Wax rounds aren't new. We were using them in the south as long as I've been shooting. It's a cheapo way of getting a full choke/buck/slug effect from a 100 year old single shot with a sawed off barrel. When all you could afford was one box of shells, you made do. Accuracy is about as good as any other full choke round, just there's more of a solid clump in the middle and a few stray pellets. I in no way claim the invention of these....it was my uncle that taught me. At one time, they were the original breaching rounds, I've been told.
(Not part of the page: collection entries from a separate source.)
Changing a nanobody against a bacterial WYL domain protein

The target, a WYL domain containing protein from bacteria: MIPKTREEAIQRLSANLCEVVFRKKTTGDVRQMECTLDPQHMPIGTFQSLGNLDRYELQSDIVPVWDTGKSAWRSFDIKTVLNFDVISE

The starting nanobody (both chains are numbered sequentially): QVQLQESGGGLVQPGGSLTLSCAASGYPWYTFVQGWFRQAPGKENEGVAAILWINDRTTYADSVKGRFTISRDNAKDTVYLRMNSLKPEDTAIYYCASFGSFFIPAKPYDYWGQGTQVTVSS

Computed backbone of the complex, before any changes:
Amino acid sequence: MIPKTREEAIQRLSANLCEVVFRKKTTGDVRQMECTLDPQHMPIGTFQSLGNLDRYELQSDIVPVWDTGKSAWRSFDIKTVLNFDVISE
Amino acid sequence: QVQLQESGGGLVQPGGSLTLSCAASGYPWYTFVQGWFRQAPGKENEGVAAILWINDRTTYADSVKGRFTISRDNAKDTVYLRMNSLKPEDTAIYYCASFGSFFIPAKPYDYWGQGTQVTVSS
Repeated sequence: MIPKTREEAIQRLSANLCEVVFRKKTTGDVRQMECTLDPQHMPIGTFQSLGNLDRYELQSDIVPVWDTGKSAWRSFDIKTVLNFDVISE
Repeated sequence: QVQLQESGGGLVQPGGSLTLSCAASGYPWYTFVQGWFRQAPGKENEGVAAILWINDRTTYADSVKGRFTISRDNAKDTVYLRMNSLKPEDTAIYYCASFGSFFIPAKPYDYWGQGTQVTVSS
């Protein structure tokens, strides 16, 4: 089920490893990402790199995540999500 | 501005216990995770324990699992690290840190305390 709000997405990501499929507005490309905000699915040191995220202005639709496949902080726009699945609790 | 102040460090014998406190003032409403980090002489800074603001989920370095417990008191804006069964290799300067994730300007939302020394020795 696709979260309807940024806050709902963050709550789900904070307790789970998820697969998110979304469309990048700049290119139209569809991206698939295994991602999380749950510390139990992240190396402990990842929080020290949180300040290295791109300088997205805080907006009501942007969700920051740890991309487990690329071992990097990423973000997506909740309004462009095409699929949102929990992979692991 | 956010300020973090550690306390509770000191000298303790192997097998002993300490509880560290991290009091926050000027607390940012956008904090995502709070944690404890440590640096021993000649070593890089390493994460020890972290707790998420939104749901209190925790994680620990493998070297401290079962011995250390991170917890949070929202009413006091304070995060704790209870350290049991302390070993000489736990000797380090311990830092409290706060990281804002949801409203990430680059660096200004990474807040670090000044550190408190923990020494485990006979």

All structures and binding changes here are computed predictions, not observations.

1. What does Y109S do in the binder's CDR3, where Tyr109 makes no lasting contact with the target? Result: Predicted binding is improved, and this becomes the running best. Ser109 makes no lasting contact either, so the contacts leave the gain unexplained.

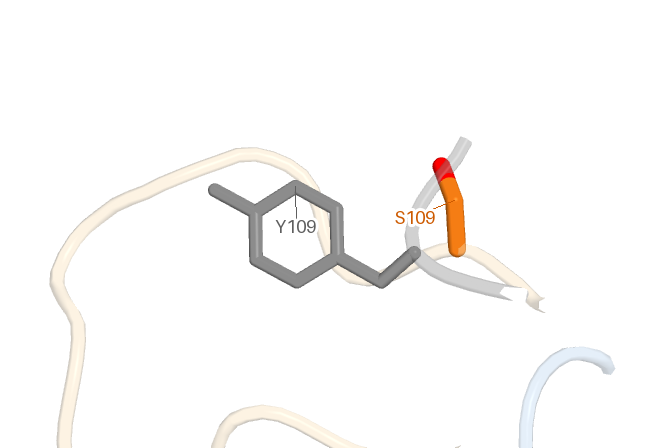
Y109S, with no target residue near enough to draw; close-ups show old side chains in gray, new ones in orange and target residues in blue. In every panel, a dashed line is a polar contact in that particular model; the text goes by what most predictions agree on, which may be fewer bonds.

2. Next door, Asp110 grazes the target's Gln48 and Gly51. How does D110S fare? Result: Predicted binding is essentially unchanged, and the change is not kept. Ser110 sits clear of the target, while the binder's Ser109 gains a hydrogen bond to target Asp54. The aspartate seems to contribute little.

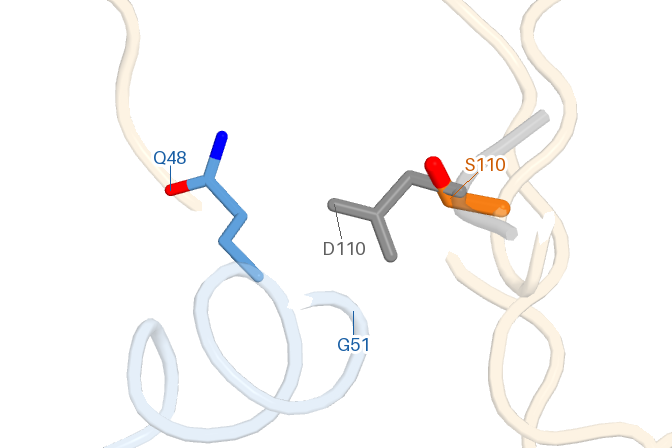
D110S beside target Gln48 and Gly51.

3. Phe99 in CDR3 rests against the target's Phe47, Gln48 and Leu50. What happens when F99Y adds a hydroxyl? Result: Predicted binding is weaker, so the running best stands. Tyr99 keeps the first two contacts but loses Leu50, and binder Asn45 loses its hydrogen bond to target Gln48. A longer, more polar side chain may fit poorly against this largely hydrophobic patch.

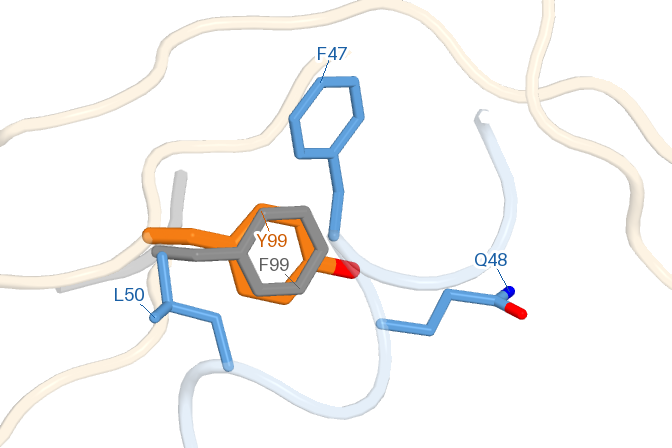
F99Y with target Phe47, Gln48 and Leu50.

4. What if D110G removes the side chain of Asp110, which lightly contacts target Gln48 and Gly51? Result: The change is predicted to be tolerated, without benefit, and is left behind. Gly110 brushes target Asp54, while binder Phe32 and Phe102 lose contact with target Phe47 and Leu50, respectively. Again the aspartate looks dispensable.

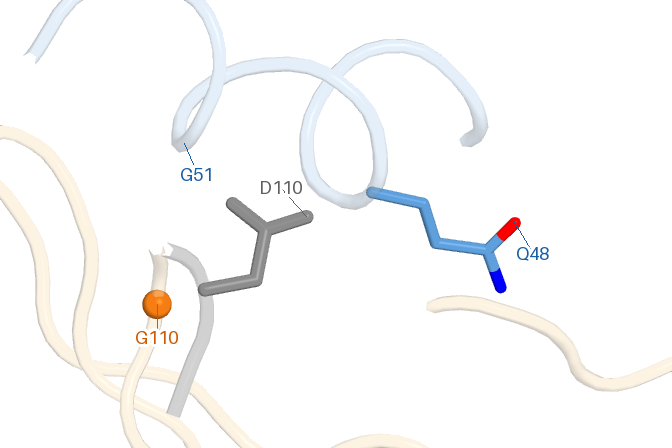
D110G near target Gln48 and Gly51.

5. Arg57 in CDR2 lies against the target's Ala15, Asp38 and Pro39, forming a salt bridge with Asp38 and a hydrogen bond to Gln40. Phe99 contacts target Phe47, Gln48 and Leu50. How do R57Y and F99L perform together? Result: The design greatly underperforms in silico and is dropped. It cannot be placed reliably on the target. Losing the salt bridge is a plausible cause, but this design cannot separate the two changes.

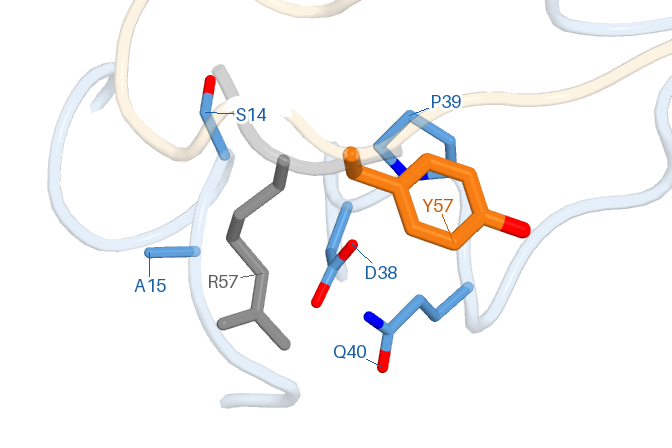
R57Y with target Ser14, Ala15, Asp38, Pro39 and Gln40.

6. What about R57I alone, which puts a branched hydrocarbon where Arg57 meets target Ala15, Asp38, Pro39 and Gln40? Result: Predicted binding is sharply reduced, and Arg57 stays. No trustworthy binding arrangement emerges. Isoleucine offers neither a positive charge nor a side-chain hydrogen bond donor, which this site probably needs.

Slice off the crimp of a split edge hull (I hate wasting hulls, harks back to my younger days) and slice off the base, too. Slide your shotcup/wad down into that and use it as your form. Measure out your shot, I use 1 oz of shot and load it like a 1 1/8 load, and then add your wax. If it cools too fast and won't go all the way down, you can slip that hull/former bottom in a plastic sandwich baggy and dip it into some boiling water for a minute or two and that will melt it all the way down. Use a bit more wax than your shotcup can hold....and once cool, you push it back up from the bottom of the hull/former. Trim the wax even with your shotcup's petals, weigh it and load accordingly.
Shoot them out of a cylinder bore or IC for the best range and effect. I wouldn't try anything beyond a modified, though. They're not unsafe....they compress more than a Foster will so they fit out a choked bore np....but they fall apart if compressed much and all you get is a tighter choked spread of shot.
It's easy to mold these as hollow points....but there's just really no need. They tumble in flight and fragment upon impact no matter what shape they are.